From the entries below, write out exactly the lines between the line holding "Tyrosine in place of Gln7, beside" and the line holding "Lysine in place of Tyr14, among", inclusive, excluding any pictures.

EXERCISE MATERIAL.
Segment Open

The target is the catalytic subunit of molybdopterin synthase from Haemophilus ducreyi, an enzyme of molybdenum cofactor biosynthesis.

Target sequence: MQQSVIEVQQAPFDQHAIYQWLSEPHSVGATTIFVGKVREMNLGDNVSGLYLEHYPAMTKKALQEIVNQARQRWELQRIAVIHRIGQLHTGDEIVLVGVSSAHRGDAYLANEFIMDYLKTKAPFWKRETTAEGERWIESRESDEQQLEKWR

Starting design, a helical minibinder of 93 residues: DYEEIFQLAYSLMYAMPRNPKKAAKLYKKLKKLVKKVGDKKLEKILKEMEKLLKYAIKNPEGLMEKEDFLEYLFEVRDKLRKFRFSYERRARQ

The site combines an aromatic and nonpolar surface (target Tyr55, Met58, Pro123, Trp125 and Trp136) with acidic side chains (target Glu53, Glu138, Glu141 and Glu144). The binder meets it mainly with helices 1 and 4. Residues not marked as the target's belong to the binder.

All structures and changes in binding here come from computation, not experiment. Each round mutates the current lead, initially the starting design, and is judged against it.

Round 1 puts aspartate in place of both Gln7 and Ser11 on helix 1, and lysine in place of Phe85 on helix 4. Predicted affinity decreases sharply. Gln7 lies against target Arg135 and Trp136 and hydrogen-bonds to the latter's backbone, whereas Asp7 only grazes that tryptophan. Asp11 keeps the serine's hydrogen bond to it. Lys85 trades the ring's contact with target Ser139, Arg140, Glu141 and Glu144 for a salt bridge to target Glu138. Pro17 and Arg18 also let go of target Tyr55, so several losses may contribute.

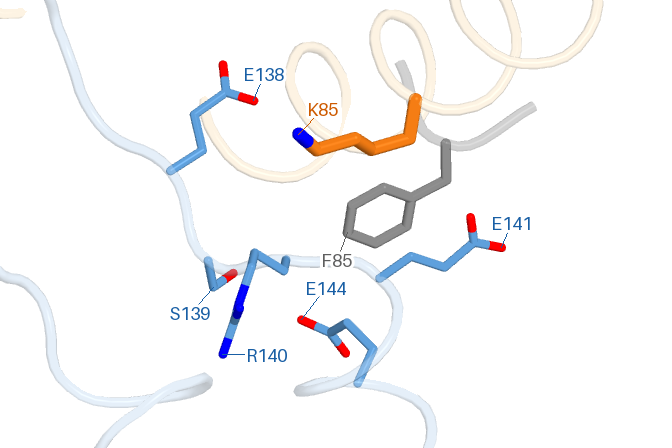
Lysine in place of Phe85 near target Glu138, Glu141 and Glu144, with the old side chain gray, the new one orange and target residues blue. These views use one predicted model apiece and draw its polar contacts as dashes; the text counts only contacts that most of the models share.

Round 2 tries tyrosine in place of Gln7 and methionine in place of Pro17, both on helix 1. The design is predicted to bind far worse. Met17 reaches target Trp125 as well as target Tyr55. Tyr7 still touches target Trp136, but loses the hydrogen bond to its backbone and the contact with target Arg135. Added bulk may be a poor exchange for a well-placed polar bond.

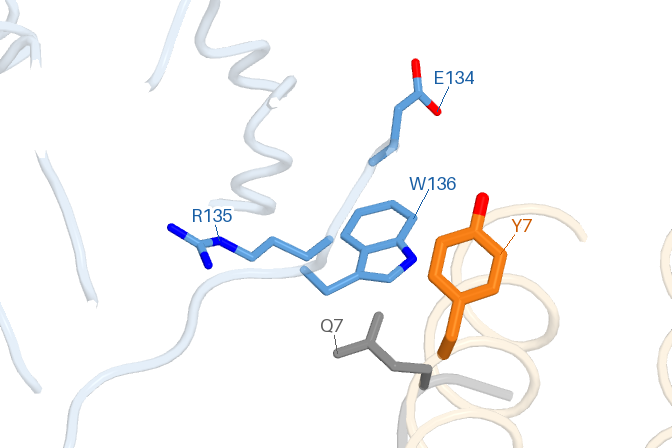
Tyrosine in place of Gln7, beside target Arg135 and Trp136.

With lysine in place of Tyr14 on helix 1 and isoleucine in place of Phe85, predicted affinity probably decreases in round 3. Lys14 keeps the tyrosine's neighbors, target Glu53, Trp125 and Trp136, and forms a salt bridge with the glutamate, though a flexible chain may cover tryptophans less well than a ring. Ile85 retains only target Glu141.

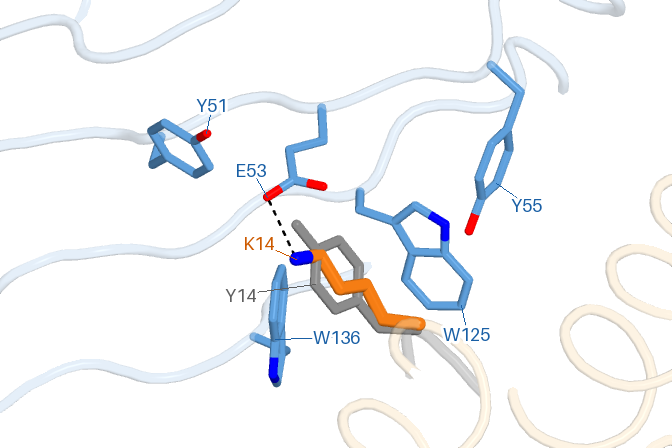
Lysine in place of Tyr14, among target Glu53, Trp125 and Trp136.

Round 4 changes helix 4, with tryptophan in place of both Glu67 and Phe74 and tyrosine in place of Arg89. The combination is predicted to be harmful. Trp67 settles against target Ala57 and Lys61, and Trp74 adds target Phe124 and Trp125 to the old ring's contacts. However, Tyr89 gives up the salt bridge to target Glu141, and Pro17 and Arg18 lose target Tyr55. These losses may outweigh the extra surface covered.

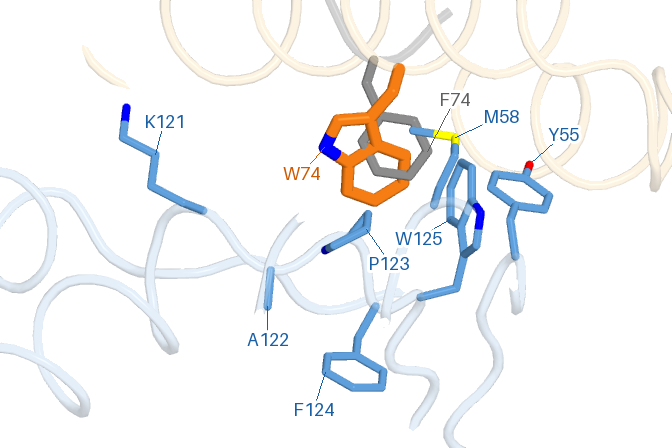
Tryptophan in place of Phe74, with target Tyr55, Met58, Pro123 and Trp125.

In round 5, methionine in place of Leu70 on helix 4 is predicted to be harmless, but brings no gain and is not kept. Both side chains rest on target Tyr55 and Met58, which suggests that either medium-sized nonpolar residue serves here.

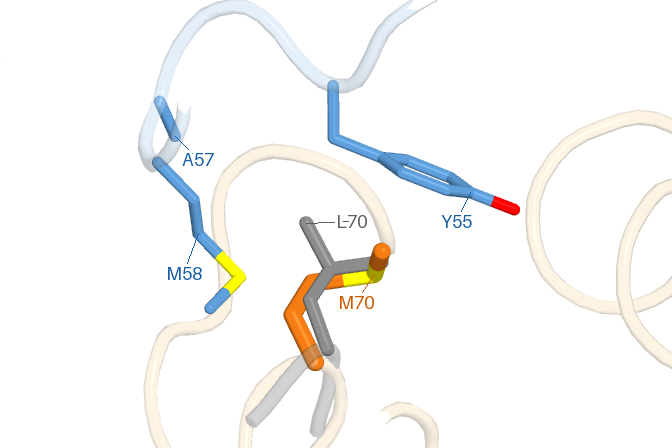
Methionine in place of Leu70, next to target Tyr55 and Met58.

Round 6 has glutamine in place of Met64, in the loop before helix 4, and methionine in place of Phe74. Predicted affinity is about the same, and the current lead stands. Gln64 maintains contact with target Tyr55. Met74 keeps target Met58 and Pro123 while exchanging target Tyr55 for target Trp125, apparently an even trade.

Segment Closed

TASK SOLUTION.
Tyrosine in place of Gln7, beside target Arg135 and Trp136.

With lysine in place of Tyr14 on helix 1 and isoleucine in place of Phe85, predicted affinity probably decreases in round 3. Lys14 keeps the tyrosine's neighbors, target Glu53, Trp125 and Trp136, and forms a salt bridge with the glutamate, though a flexible chain may cover tryptophans less well than a ring. Ile85 retains only target Glu141.

Lysine in place of Tyr14, among target Glu53, Trp125 and Trp136.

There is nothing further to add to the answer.